Because I believe that the role of a Chief Justice is important, although not crucial, I would have wished that Chief Justice Reynato Puno had participated in the decision. Unfortunately the Chief Justice chose a stance comparable to that of Joshua Clottey. While reading the Court’s decision, I missed the Chief Justice's vigorous Court presence.

I must say, however, that the constitutional provisions involved are actually not that mysterious. But the tug of war of the political process can inject between the lines of the Constitution undercurrents that can muddle the flow of arguments. Not the least of these undercurrents is the conflict of personalities and personal preferences that are further tarnishing the image of an already tarnished Court. The fact that both Justices Carpio and Corona inhibited themselves is admission enough that they see the contest as between the two of them. Too bad, because, first, the contest is primarily about the law and not about them, and second, I would have wanted to see their participation in the legal tussle.

It will not take much imagination to guess who the President will not appoint. Conversely, it is easy to guess who she will appoint. However, whoever that person might be is less significant than the impact of the processes that will have led to the appointment. What the fallout will be from all this remains to be seen. One thing is sure today: popular confidence in the integrity and independence of the Court has been severely sapped.

22 March 2010

Saturday, March 13, 2010

Who Can Be a Party-List Rep?

When word went around that Congressman Mikey Arroyo, anticipatedly displaced by his mother from his seat in Pampanga, might run for a position in Congress as party-list representative, true or not, people naturally wondered if this was constitutionally allowable. For that matter, a similar question was asked about Secretary Angelo Reyes.

It is a legitimate question because there is a distinction between the qualifications of a district representative and those of a party-list representative.
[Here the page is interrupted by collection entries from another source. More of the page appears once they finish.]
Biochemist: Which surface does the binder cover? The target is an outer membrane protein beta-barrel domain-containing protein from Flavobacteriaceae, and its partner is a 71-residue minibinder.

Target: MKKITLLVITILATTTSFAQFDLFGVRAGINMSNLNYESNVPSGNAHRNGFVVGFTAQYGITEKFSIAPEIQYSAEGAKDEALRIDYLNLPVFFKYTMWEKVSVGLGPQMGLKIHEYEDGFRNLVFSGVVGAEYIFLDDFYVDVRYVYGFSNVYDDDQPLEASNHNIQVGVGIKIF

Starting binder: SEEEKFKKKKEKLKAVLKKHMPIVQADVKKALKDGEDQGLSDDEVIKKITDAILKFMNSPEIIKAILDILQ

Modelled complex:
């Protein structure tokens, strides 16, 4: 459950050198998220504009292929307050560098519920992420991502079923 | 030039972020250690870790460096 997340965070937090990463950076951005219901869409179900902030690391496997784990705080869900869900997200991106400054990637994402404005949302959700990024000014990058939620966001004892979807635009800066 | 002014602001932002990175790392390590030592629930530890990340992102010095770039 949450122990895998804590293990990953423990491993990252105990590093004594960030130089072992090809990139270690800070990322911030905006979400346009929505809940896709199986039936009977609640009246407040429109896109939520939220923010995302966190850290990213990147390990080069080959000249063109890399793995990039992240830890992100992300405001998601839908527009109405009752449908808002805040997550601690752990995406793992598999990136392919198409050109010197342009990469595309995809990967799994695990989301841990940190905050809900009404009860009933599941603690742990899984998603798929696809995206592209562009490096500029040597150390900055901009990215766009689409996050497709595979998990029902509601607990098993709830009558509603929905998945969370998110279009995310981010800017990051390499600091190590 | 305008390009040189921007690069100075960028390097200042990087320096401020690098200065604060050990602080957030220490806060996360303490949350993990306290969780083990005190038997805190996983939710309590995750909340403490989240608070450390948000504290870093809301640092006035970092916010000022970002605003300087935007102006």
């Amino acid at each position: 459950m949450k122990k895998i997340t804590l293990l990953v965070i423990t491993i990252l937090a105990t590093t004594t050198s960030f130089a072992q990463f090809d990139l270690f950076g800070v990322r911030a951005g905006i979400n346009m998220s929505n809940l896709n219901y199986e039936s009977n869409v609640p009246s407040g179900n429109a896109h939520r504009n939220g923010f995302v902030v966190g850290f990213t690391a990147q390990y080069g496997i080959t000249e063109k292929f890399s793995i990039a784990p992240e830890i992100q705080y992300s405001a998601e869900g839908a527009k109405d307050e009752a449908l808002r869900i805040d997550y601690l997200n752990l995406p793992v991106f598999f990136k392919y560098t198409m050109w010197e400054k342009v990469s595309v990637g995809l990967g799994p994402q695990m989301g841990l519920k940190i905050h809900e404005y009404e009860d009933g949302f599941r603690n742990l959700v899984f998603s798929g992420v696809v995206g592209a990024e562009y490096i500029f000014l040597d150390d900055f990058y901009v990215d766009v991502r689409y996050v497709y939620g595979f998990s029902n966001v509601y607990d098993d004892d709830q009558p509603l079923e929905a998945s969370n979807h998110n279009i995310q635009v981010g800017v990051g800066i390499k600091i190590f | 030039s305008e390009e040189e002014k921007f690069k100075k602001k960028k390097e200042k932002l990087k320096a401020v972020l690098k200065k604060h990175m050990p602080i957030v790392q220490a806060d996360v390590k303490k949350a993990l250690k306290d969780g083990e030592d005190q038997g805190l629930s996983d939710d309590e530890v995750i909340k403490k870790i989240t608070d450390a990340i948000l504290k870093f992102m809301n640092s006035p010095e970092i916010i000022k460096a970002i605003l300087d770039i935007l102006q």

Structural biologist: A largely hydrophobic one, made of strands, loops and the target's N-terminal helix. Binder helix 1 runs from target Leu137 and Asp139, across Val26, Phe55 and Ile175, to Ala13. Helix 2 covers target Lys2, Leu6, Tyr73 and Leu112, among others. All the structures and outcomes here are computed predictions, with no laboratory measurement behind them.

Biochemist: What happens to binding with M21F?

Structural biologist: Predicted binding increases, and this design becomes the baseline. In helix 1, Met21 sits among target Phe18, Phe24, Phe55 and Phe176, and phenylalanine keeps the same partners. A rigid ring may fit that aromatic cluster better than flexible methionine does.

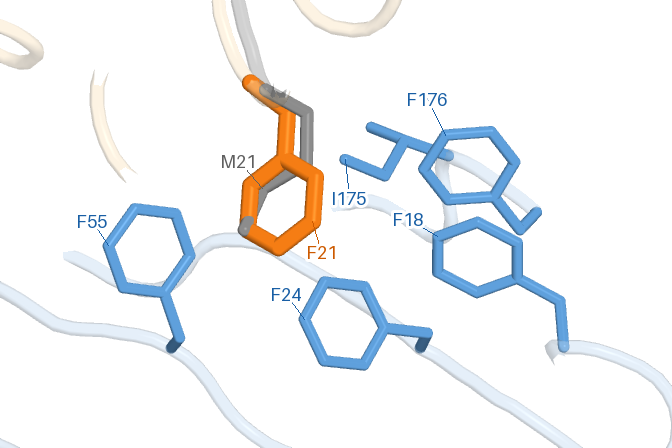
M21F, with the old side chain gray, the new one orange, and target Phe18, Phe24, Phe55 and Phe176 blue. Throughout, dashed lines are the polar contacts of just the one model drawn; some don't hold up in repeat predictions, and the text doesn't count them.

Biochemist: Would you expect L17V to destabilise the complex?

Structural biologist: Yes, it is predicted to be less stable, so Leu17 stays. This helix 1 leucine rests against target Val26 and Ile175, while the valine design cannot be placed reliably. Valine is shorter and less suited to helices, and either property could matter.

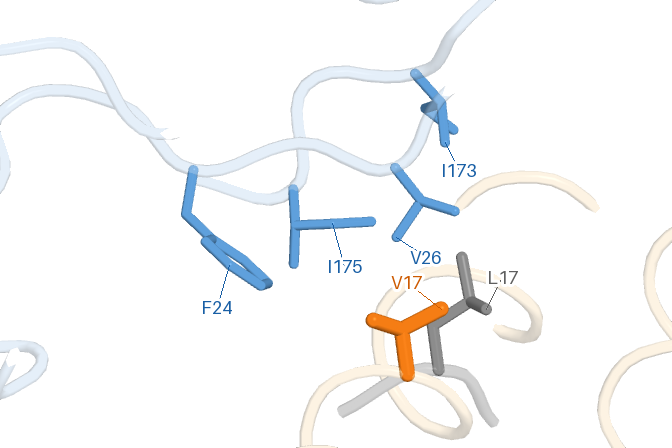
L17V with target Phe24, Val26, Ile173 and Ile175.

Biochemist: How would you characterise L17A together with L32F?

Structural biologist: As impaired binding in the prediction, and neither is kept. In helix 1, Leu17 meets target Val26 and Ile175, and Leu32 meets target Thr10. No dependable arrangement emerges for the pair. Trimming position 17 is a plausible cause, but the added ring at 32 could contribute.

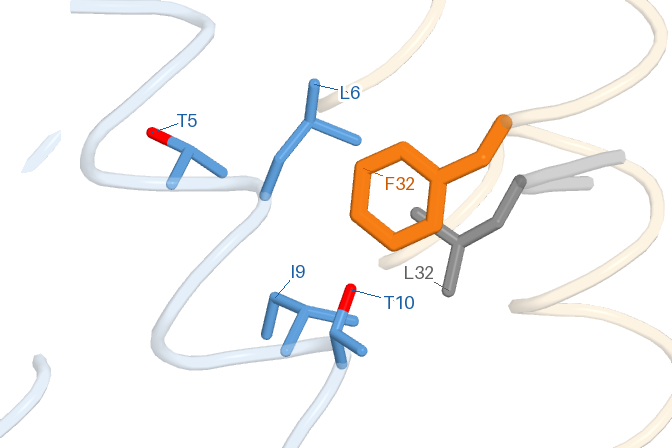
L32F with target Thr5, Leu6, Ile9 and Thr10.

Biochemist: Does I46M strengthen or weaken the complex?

We are familiar with the qualifications of district representatives. They must be natural born Filipino citizens, at least twenty-five years of age on the day of the election, registered voters in the district to be represented, and residents of the district they hope to represent for at least one year immediately preceding the election. No qualities of the person are prescribed, no level of education, no party affiliation, no profession. One can be a lawyer, a doctor, a billionaire, a laborer, or even a Cardinal. Yes, even a Cardinal, because the Constitution says that no religious test shall be imposed for the exercise of civil or political rights.
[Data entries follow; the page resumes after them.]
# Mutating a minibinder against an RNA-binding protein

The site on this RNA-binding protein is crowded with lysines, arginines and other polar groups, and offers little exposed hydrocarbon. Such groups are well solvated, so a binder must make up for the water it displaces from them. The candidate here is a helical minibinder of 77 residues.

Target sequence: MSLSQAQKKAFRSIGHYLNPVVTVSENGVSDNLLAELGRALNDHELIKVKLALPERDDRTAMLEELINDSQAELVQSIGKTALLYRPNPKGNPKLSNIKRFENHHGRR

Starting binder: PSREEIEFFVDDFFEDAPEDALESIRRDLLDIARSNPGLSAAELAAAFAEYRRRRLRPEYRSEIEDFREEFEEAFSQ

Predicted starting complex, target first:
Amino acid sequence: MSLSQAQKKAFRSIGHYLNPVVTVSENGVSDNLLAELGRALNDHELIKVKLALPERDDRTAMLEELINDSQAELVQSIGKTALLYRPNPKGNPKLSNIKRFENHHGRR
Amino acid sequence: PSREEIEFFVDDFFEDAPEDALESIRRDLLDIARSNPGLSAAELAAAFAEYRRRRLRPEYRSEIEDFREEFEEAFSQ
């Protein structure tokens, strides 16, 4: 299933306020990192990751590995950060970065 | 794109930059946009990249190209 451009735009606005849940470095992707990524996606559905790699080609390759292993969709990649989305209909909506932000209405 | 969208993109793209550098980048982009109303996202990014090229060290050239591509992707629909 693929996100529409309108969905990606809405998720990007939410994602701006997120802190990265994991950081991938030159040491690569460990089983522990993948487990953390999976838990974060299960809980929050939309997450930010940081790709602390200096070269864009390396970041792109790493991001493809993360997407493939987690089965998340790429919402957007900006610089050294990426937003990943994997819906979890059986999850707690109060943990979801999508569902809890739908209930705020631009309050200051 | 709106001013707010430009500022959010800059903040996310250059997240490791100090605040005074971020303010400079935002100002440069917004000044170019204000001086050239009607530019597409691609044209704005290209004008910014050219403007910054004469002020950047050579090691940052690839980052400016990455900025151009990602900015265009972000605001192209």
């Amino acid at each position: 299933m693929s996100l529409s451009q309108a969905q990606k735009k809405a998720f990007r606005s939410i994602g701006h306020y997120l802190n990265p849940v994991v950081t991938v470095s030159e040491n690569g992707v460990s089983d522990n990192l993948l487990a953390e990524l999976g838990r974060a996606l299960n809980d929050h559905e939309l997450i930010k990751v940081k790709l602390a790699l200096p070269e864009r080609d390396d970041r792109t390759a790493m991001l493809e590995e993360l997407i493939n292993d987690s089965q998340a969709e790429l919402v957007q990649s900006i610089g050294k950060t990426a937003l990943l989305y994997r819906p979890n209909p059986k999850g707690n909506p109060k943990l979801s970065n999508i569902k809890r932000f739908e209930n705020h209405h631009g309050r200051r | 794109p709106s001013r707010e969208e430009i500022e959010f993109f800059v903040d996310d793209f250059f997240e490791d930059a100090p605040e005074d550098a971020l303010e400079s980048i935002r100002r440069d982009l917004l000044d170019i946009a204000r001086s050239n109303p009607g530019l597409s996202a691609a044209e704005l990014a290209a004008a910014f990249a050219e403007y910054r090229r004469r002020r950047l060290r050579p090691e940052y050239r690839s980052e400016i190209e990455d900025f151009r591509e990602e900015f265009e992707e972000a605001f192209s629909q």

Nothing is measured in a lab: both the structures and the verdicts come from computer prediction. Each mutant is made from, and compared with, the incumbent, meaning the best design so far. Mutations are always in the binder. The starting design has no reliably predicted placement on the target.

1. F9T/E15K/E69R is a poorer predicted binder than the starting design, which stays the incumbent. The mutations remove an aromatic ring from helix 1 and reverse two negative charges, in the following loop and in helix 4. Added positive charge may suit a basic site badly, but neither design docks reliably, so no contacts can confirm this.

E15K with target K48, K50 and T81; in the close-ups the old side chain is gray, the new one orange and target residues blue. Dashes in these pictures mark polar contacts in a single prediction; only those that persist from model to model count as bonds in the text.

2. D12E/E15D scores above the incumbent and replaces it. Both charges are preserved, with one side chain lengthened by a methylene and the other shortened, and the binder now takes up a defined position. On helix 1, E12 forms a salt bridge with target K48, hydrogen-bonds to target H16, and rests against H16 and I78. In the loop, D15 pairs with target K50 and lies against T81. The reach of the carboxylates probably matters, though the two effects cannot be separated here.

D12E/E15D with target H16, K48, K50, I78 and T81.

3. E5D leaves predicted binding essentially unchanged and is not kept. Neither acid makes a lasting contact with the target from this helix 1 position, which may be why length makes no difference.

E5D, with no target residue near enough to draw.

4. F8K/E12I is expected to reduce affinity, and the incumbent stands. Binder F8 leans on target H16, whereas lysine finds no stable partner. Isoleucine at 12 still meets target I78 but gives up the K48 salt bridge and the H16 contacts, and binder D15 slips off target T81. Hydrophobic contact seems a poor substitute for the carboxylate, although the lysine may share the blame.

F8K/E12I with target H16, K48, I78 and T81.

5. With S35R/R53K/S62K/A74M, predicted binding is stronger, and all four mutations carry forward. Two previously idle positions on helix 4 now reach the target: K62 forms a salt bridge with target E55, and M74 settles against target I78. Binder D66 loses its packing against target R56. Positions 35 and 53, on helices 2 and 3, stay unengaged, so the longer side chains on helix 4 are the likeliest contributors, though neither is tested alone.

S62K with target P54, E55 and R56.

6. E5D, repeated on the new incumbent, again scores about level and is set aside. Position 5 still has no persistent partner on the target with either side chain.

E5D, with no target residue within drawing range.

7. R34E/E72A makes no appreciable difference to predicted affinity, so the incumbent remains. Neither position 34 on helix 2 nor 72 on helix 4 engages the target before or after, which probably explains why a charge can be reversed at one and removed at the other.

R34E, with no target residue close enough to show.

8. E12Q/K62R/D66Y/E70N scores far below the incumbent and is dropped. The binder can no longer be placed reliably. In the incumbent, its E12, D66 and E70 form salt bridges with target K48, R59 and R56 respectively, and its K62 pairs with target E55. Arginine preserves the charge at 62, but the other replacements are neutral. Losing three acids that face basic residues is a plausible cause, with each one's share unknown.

Clearly, Mikey Arroyo or Secretary Reyes can be one of them. Not everyone, however, can be a party-list representative.

The birth of the party-list representative came with the party-list system. Both arose out of the desire to give voice to the underrepresented and marginalized classes of society. The Constitution has reserved twenty percent of the total membership of the House of Representatives for party-list representatives. According to current jurisprudence and on the basis of the total number of representatives today, party-list representatives can be as many as fifty-five – a force to reckon with if strategically deployed.

Constitutionally, a party-list representative has the same qualifications as a district representative, except for the fact that party-list representatives, since they do not represent a district, can be registered voters in any place of their choice. Since, however, they are to represent a party-list organization, they must also be bona fide members of a party-list organization.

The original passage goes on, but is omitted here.